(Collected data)
■ ■ ■ ■ ■ ■ ■

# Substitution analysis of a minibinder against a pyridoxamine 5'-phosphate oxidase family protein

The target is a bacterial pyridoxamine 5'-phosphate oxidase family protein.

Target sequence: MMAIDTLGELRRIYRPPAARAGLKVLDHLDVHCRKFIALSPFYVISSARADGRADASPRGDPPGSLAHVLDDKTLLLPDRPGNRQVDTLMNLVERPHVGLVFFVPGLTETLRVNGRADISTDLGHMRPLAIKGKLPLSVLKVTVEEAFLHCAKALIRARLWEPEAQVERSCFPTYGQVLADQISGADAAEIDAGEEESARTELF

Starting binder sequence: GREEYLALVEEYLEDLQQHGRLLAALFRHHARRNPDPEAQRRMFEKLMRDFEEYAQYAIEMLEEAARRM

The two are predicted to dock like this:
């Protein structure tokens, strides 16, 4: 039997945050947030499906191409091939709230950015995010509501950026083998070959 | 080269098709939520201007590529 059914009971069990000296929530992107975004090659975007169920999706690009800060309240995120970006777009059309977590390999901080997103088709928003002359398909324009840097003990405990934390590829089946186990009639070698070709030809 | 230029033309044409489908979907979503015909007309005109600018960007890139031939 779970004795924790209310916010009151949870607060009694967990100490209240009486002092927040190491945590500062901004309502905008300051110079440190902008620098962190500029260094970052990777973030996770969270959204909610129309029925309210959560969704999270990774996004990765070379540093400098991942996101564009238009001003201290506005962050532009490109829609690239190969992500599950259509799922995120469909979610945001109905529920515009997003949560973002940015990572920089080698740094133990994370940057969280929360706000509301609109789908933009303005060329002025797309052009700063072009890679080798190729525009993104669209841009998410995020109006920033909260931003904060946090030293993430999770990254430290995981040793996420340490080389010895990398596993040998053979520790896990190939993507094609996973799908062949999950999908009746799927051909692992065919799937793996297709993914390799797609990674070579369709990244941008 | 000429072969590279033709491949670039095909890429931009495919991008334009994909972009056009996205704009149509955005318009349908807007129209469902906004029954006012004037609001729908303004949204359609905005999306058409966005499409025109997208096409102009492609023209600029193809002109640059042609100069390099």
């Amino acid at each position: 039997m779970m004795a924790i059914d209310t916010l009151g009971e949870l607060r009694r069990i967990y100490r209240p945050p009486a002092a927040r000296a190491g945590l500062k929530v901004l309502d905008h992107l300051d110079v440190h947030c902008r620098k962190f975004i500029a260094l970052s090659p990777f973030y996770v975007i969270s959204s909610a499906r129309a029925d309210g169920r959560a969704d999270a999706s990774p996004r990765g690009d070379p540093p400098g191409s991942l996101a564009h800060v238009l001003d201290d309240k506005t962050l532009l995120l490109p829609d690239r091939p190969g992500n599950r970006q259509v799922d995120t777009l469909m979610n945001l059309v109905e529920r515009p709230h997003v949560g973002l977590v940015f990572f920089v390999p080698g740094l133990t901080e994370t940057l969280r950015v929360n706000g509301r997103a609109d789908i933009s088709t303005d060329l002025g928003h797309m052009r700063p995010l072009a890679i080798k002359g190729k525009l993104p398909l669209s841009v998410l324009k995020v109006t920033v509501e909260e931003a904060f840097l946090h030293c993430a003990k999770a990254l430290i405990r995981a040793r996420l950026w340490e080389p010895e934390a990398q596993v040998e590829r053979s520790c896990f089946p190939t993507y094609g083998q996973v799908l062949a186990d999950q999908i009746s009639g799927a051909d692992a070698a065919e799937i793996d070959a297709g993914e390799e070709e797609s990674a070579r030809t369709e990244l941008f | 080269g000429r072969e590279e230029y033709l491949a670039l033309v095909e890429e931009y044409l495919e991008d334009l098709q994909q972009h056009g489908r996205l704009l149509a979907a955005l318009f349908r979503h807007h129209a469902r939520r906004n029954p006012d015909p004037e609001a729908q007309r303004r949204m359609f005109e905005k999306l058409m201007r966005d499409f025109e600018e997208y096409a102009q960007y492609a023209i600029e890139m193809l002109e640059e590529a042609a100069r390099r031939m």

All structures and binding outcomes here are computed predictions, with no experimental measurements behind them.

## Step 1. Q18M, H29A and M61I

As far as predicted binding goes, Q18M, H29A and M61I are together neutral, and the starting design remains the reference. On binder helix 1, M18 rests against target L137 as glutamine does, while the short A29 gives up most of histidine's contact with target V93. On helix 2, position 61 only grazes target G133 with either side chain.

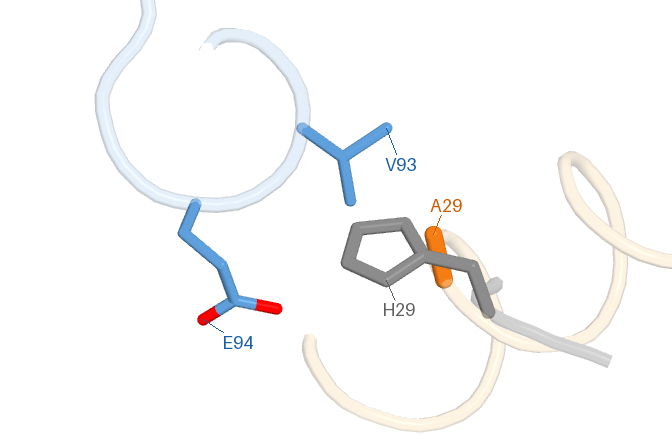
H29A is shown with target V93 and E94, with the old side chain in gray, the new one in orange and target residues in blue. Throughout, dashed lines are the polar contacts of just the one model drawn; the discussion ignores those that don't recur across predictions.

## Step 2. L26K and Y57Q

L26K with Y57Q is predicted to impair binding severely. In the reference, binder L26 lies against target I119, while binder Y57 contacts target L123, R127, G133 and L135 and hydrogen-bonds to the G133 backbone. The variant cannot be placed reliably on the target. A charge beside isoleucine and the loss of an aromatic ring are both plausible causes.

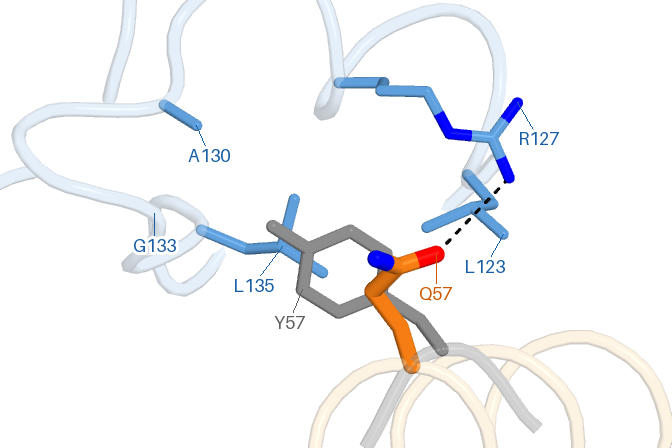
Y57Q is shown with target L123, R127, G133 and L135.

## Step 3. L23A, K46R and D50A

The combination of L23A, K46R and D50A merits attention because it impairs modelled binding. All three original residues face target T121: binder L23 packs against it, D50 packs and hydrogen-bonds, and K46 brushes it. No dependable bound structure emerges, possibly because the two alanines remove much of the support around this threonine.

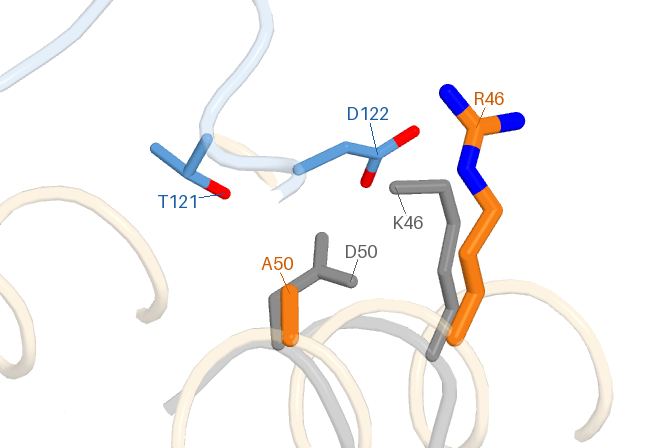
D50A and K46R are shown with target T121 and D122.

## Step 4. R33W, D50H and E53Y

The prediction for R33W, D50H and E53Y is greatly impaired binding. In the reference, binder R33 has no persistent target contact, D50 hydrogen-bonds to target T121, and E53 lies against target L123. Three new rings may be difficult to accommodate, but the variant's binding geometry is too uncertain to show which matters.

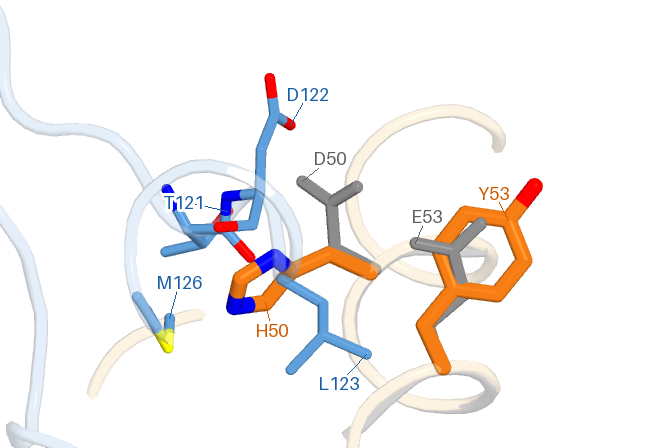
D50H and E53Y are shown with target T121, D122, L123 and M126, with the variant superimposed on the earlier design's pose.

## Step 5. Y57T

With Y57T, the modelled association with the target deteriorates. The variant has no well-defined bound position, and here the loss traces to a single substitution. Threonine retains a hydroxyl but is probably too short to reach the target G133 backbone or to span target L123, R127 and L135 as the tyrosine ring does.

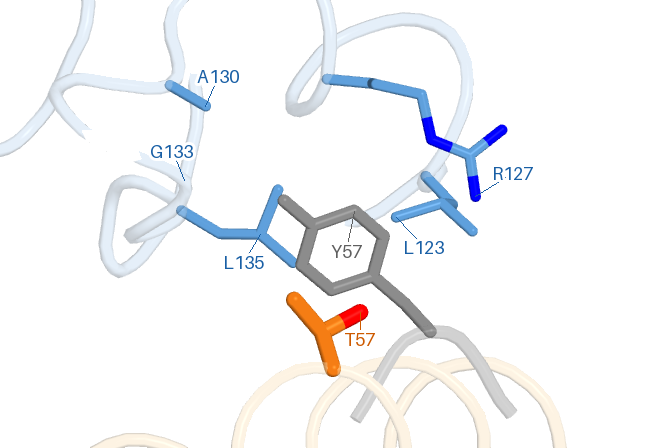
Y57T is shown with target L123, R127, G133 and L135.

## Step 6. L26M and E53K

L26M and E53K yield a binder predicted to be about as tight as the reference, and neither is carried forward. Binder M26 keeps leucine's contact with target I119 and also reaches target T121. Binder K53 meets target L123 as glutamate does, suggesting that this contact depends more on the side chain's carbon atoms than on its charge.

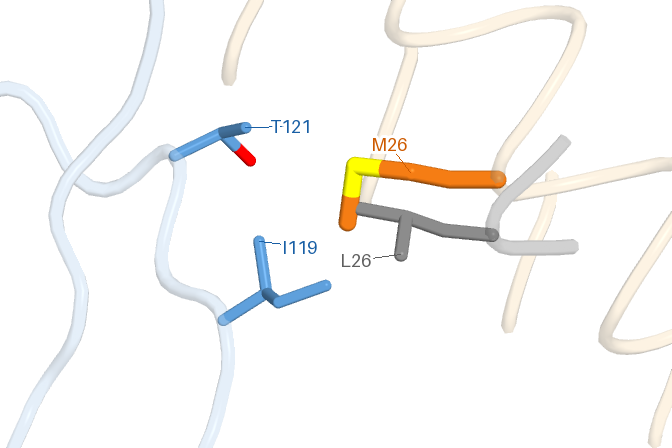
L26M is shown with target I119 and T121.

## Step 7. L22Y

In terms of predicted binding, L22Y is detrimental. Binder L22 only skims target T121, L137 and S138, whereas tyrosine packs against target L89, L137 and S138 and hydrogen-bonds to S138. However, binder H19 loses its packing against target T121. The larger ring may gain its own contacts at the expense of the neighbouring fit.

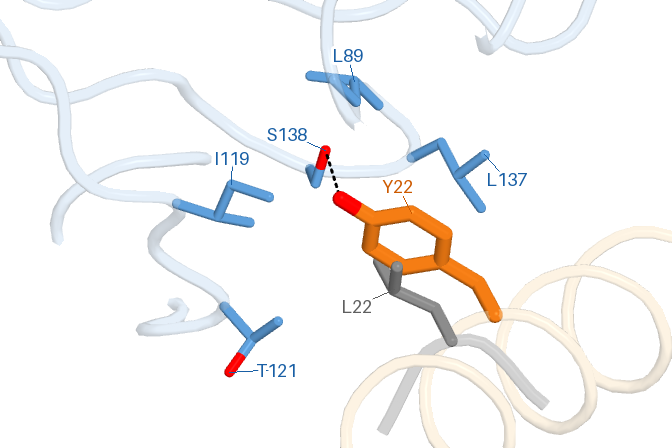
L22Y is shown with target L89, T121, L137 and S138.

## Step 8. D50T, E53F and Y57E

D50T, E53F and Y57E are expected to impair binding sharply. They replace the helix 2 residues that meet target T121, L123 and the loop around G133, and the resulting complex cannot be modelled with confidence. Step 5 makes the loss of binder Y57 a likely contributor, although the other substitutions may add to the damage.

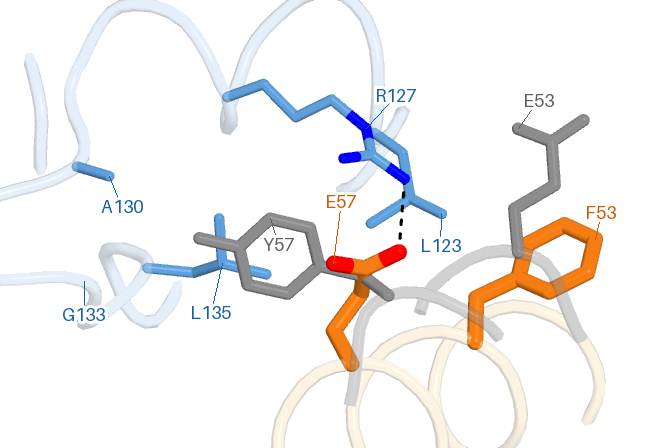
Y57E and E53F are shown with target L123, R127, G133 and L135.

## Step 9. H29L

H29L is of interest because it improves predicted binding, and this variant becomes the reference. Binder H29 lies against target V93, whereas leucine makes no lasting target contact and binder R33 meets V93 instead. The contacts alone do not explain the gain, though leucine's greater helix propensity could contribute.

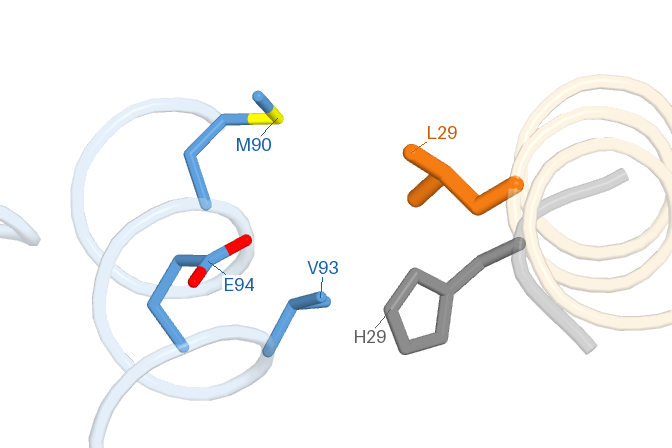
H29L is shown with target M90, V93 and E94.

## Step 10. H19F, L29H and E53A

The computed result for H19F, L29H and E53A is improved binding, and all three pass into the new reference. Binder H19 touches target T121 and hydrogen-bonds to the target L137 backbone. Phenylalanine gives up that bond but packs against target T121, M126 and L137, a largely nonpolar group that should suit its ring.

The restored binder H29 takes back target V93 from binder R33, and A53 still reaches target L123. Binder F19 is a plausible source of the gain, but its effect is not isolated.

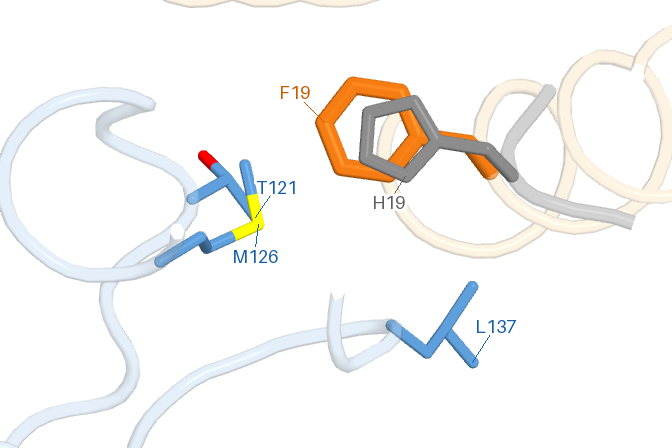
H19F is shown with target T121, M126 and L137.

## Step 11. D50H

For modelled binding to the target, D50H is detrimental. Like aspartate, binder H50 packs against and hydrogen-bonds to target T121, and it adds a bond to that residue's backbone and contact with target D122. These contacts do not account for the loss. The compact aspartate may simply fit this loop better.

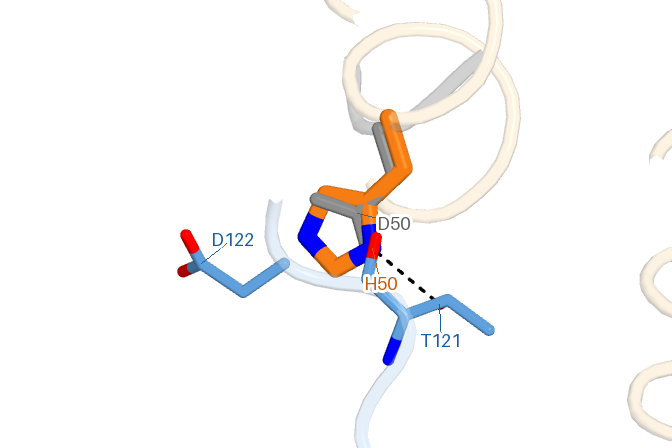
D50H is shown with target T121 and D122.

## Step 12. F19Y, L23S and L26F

■ ■ ■ ■ ■ ■ ■

Assignment: Answer with a single number: the count of lines in the entries that hold the word "design".

Completed task: 2